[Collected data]
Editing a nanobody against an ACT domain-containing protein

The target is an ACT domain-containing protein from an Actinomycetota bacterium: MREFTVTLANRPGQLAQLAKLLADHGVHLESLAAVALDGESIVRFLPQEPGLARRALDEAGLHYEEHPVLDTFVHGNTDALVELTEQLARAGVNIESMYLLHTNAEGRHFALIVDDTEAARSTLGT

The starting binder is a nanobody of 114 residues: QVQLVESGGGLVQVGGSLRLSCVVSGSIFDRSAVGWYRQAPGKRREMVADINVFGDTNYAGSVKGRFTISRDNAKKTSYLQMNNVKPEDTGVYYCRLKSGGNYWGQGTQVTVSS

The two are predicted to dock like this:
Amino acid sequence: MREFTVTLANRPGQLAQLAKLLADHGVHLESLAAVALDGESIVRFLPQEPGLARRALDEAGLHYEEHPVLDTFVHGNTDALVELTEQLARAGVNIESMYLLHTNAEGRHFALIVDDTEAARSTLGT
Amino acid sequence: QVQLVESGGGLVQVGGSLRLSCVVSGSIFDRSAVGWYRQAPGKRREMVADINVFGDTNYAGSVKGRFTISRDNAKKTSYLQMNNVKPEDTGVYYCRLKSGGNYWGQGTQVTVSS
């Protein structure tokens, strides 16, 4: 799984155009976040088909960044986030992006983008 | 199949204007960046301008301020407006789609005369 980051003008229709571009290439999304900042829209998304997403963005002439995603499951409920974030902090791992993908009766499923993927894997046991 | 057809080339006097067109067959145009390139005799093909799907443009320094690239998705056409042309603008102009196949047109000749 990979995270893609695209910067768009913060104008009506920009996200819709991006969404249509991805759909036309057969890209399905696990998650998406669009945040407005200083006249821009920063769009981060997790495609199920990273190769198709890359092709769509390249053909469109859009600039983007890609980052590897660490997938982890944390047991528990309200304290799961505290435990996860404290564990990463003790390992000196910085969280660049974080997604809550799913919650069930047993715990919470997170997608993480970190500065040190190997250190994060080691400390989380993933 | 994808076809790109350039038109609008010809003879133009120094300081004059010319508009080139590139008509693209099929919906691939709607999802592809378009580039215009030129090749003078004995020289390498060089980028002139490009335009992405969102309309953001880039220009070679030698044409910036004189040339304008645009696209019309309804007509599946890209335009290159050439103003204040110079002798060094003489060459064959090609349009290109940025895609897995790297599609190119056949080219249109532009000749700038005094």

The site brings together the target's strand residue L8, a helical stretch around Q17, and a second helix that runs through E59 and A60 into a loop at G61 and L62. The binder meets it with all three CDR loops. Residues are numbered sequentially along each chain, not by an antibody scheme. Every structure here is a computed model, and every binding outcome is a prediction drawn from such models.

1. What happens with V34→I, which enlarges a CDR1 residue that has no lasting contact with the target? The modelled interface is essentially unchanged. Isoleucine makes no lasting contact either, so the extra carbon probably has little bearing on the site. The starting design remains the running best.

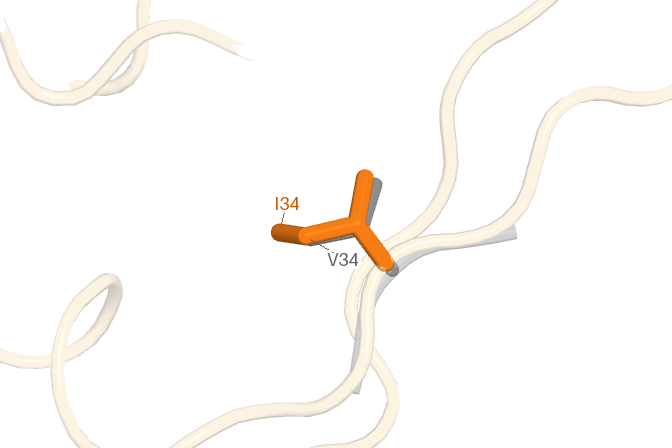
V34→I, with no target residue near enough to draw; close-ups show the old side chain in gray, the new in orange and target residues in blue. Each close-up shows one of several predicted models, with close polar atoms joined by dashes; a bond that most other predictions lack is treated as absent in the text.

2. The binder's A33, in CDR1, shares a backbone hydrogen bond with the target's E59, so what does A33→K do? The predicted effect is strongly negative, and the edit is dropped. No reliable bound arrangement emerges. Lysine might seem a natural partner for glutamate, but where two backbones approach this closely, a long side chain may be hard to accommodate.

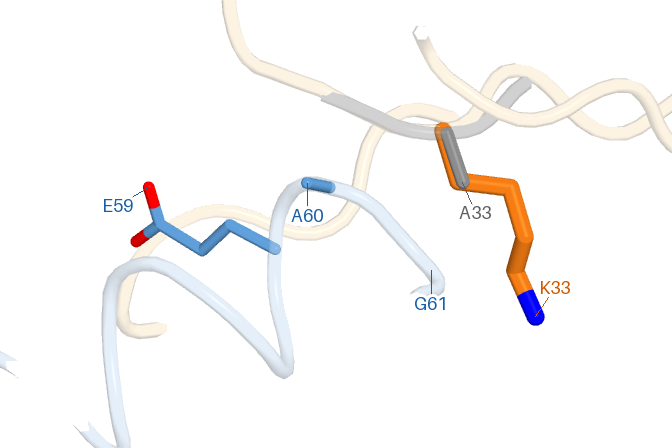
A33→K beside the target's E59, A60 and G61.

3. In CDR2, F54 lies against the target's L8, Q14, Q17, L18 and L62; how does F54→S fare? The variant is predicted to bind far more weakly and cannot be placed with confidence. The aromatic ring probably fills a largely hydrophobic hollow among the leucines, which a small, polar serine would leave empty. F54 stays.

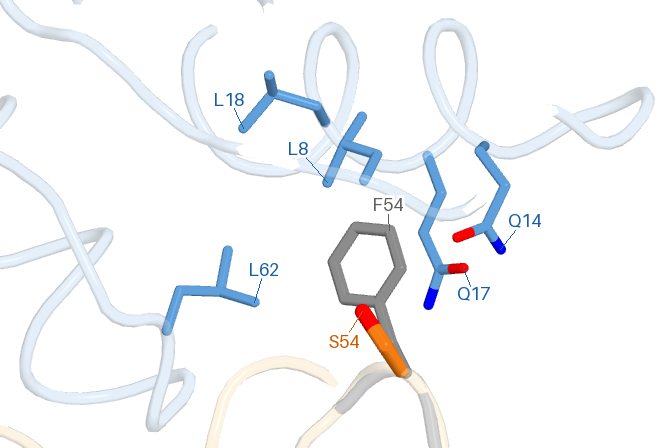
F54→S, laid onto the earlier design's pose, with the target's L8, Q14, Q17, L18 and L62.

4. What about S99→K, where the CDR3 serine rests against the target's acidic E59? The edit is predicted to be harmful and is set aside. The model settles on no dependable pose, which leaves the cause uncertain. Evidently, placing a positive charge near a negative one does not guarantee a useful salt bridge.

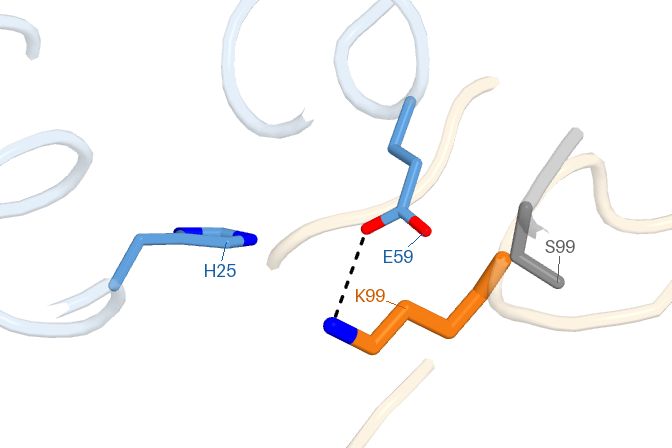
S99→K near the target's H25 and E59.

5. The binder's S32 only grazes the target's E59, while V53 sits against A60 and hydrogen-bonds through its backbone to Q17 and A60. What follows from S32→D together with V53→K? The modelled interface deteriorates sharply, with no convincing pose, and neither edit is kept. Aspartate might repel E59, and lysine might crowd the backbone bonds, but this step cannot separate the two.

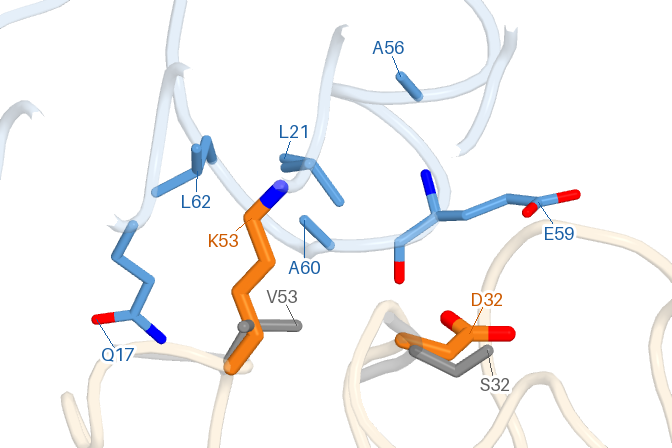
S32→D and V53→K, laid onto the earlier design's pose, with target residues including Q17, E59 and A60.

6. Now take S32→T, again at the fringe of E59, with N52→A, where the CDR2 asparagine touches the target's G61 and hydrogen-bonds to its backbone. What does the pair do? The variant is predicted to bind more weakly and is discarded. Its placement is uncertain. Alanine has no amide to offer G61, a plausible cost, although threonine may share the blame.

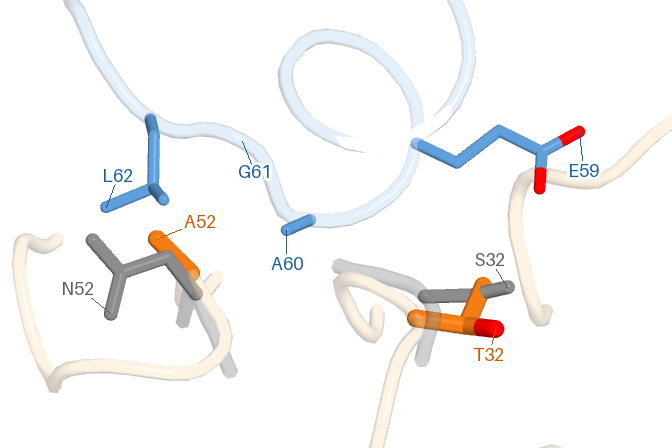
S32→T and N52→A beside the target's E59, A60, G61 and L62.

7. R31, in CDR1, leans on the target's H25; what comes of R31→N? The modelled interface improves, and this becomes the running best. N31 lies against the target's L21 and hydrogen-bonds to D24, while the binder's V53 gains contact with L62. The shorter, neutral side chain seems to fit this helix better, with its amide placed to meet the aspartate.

## Task prompt
Only the lines starting at the one that includes "S32→D and V53→K, laid" and ending at the one that includes "S32→T and N52→A" should be retyped, exactly, from the records above; no pictures.

## Written reply
S32→D and V53→K, laid onto the earlier design's pose, with target residues including Q17, E59 and A60.

6. Now take S32→T, again at the fringe of E59, with N52→A, where the CDR2 asparagine touches the target's G61 and hydrogen-bonds to its backbone. What does the pair do? The variant is predicted to bind more weakly and is discarded. Its placement is uncertain. Alanine has no amide to offer G61, a plausible cost, although threonine may share the blame.

S32→T and N52→A beside the target's E59, A60, G61 and L62.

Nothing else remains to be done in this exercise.